Mas tudo muda, tudo muda. O que aí vem é
uma perturbação da natureza. O céu, o sol, a chuva, o vento, a luz, o frio, as
nuvens. Tudo muda. O vento gélido transforma as tintas numa pasta grossa agarrada
aos pincéis. É difícil a minha missão. A narrativa da natureza coincide com a
minha expressão sincera de respeito pela paisagem: nuvens que dançam, cinzentos
abstractos, o branco que parece afogar-se neste céu tão pesado. Oh tempestade.
Já não sinto o frio. O milagre da criação
transforma-me num outro eu. Todo o meu corpo é uma intenção estética, uma
obsessão jubilosa pela obra, a que me entra pelos olhos e a que represento na
tela. Vejo e pinto. Vejo e pinto. Vejo e pinto. Sei que me é permitido este
jogo de repetição. As nuvens que vejo hoje já não são as mesmas que vi ontem ou
que verei amanhã. Mas em cada dia há um quadro que nasce, uma nova visão da
evanescência de outras visões.
A chuva que se derrama sobre mim colabora
na extensão do meu corpo que realiza a pintura. A mão fria é um ornamento da presença
artística da paisagem cruel e intensa. Todos os dedos estão cinzentos e
organizam-se em torno da janela de um tempo presente, esse rectângulo roubado à
natureza do inverno, essa tela repetida até às profundezas do eterno.
A tempestade abate-se sobre a invisibilidade
do ar. Respiro avidamente e bebo os tons do vendaval. Mas estou sempre sôfrego
e tenho sempre sede de mais. Sempre. Sei que amanhã estarei aqui outra vez,
neste mesmo lugar, a olhar e a pintar outras nuvens. E guardarei essas impressões
no branco da tela que ainda não se afogou, para que o meu coração descanse numa
visão impressionista do espírito perturbado da tempestade.

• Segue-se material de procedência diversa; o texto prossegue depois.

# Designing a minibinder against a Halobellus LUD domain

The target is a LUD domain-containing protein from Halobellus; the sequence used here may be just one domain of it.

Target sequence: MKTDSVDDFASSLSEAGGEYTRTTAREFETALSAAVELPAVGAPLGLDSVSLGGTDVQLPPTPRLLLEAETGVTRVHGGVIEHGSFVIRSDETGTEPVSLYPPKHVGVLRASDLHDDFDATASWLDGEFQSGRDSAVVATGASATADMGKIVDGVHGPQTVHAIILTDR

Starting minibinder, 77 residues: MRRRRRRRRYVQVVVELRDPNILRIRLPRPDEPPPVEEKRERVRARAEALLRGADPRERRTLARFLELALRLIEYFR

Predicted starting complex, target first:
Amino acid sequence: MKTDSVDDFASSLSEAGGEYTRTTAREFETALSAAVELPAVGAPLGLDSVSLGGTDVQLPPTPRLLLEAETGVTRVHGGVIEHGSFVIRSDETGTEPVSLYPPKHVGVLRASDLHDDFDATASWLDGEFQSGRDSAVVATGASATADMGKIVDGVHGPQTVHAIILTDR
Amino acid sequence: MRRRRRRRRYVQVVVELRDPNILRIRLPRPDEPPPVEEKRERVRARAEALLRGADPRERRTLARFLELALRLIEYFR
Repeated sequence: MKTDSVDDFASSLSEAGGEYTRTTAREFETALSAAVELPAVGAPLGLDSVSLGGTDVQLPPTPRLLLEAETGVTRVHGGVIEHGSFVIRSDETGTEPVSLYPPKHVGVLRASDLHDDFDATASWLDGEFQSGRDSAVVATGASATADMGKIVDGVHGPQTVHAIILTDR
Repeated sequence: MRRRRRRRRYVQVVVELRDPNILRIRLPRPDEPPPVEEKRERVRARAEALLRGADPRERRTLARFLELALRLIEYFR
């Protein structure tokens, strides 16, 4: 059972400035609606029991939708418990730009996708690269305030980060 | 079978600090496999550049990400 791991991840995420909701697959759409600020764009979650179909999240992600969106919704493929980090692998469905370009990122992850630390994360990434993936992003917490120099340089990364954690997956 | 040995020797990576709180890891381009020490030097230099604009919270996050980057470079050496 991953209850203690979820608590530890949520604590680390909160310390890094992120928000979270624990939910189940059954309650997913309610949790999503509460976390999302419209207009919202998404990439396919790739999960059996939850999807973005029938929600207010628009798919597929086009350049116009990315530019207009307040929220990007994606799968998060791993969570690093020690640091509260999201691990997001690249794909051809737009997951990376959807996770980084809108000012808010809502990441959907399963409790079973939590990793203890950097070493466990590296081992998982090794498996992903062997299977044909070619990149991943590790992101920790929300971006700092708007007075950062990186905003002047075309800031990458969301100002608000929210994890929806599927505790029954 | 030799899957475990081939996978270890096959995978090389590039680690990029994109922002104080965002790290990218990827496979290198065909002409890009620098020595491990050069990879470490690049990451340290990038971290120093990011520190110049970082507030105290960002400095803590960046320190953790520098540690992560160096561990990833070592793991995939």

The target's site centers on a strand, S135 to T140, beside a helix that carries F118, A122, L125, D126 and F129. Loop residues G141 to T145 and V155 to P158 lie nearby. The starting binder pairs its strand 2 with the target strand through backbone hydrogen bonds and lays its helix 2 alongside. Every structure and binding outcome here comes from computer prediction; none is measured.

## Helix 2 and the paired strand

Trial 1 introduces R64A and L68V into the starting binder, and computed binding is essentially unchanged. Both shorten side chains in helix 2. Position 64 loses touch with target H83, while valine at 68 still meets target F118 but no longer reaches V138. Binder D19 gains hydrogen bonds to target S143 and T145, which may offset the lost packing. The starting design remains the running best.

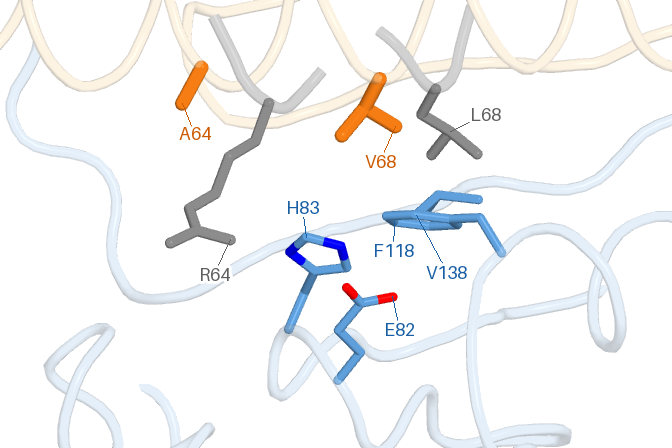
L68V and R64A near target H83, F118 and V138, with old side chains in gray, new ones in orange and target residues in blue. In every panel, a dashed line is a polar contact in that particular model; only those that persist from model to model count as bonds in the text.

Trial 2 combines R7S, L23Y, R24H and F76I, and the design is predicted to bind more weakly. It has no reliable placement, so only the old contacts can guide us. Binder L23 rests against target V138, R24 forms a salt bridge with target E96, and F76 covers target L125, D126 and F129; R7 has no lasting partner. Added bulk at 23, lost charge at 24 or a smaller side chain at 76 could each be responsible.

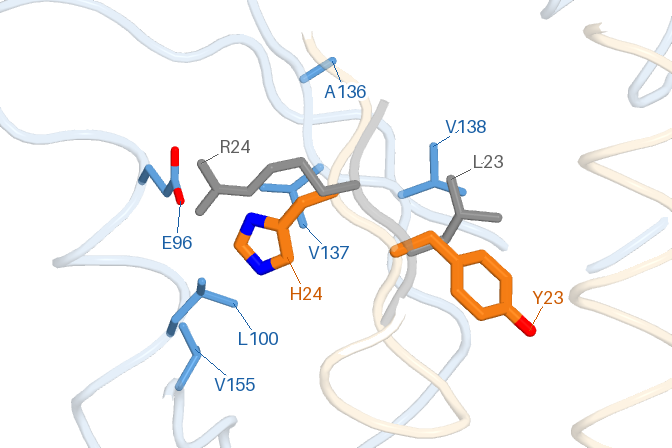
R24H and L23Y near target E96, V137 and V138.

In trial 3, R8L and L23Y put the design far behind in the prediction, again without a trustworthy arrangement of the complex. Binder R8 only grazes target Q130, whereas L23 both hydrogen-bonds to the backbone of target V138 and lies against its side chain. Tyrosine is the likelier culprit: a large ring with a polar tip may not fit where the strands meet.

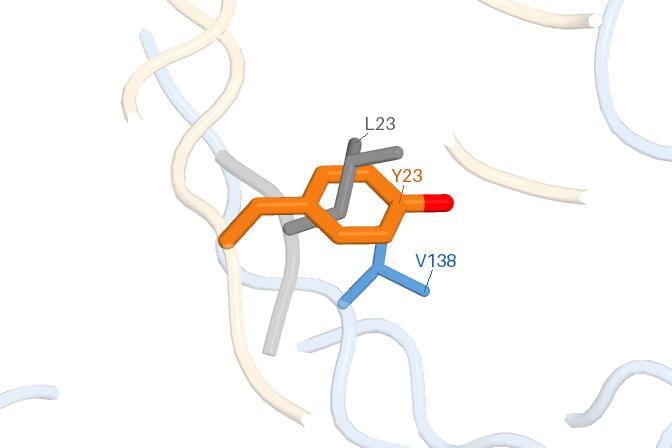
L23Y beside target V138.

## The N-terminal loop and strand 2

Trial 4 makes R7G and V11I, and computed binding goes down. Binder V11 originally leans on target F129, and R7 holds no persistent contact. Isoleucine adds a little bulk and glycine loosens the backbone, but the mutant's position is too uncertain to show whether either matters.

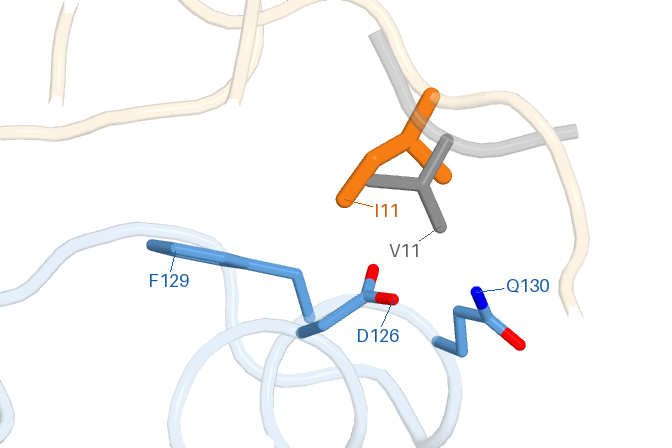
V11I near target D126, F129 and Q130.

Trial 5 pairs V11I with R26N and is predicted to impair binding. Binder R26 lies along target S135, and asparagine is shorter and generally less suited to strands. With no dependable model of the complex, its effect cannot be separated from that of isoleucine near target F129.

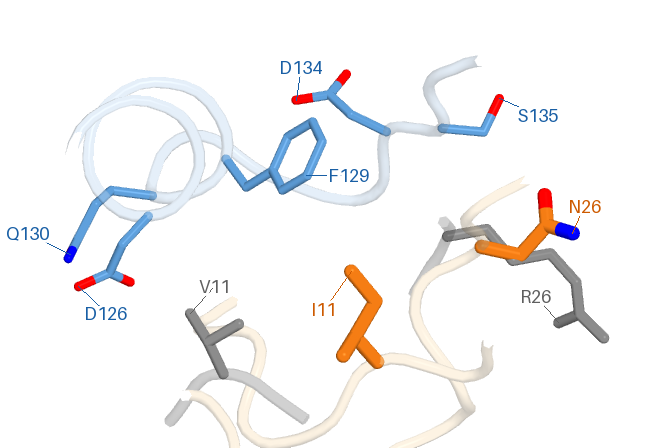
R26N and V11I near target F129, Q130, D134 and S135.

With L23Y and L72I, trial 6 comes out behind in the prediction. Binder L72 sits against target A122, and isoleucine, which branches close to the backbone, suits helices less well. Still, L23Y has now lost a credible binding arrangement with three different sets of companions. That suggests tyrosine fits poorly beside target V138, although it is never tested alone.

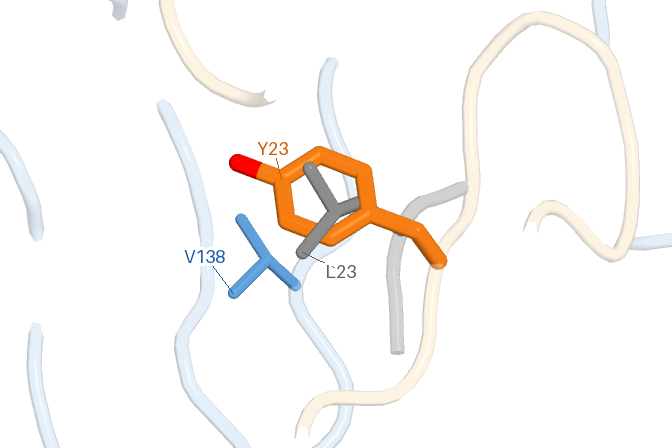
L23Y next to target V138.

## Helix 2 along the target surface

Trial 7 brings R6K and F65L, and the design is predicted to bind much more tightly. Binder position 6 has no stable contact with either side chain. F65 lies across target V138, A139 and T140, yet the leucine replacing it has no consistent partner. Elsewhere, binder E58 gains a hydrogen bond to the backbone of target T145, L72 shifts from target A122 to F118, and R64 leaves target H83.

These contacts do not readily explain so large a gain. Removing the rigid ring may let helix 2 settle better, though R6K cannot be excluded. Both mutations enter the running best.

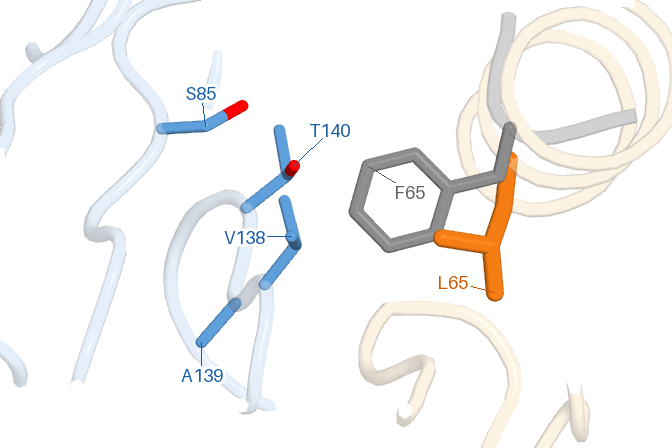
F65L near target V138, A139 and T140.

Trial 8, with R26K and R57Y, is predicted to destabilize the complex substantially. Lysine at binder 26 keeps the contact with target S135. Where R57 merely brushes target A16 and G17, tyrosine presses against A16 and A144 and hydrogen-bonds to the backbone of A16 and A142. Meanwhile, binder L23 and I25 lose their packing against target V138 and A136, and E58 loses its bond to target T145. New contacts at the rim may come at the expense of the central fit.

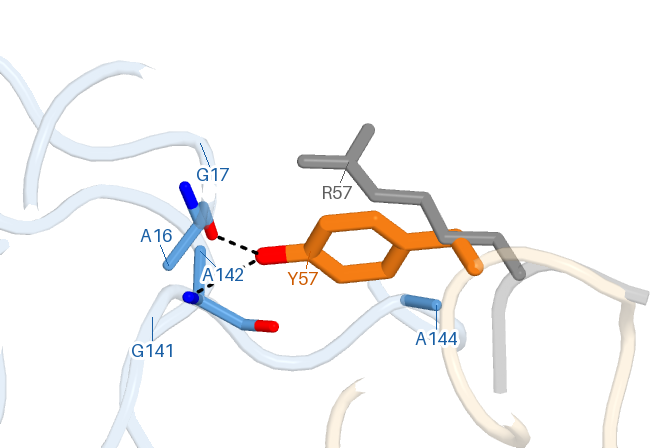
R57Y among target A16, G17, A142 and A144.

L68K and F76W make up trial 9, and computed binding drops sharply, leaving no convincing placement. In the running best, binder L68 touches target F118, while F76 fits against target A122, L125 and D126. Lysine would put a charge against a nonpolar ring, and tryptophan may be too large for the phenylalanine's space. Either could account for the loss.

A chuva é o sangue do céu que jorra de
todos aqueles corações nublados, cinzentos, brancos, tão longe do meu peito que
os quer guardar a todos. Todos os corações, todas as nuvens são a minha força e
a minha fraqueza, a minha vontade e a minha consumação. Nas mãos molhadas
guardo a obra do dia que se faz noite, no pensamento redimo a esperança na
noite que se fará dia.
Oh nuvens. Que leveza demonstram no seu
bailado tenebroso. Como pintar o último traço se a dança é infinita? Como
desistir daquilo que me assombra e fascina? Que súbito, que cor, que tom? Como
abandonar este meu lugar-corpo, imprescindível e fatal? Por onde irei se só
posso estar aqui? Nuvens seguidas por
outras, dissolvem o sol ao passar por dentro e por fora dele. Massas escuras o
mancham de novo, suaves feixes-de-luz dispersos. Sei que morri hoje e sei
que a paisagem é a obra e o artista no encalce da perfeição impressionista,
romântica e eterna. Oh vida.
Adília César
in https://issuu.com/danielpina1975/docs/algarve_informativo__137
Adília César
in https://issuu.com/danielpina1975/docs/algarve_informativo__137
Jonh Constable |
Nota biográfica
John Constable (Suffolk, 11 de Junho de
1776 – Londres, 31 de Março de 1837). É um pintor difícil de catalogar. Os seus
quadros obedecem a uma técnica impressionista na execução e no tratamento da
cor, mas os motivos podem considerar-se românticos. Foi pioneiro na percepção e
estudo da mudança dos efeitos da luz e das condições atmosféricas na arte. O
seu tema principal foi a própria natureza, explorando incansavelmente novos
caminhos para representar a transformação, principalmente as mudanças de
luminosidade do céu e os seus efeitos sobre todo o meio ambiente. Constable foi
um grande inspirador para os pintores do Romantismo e pintores de paisagem em
geral.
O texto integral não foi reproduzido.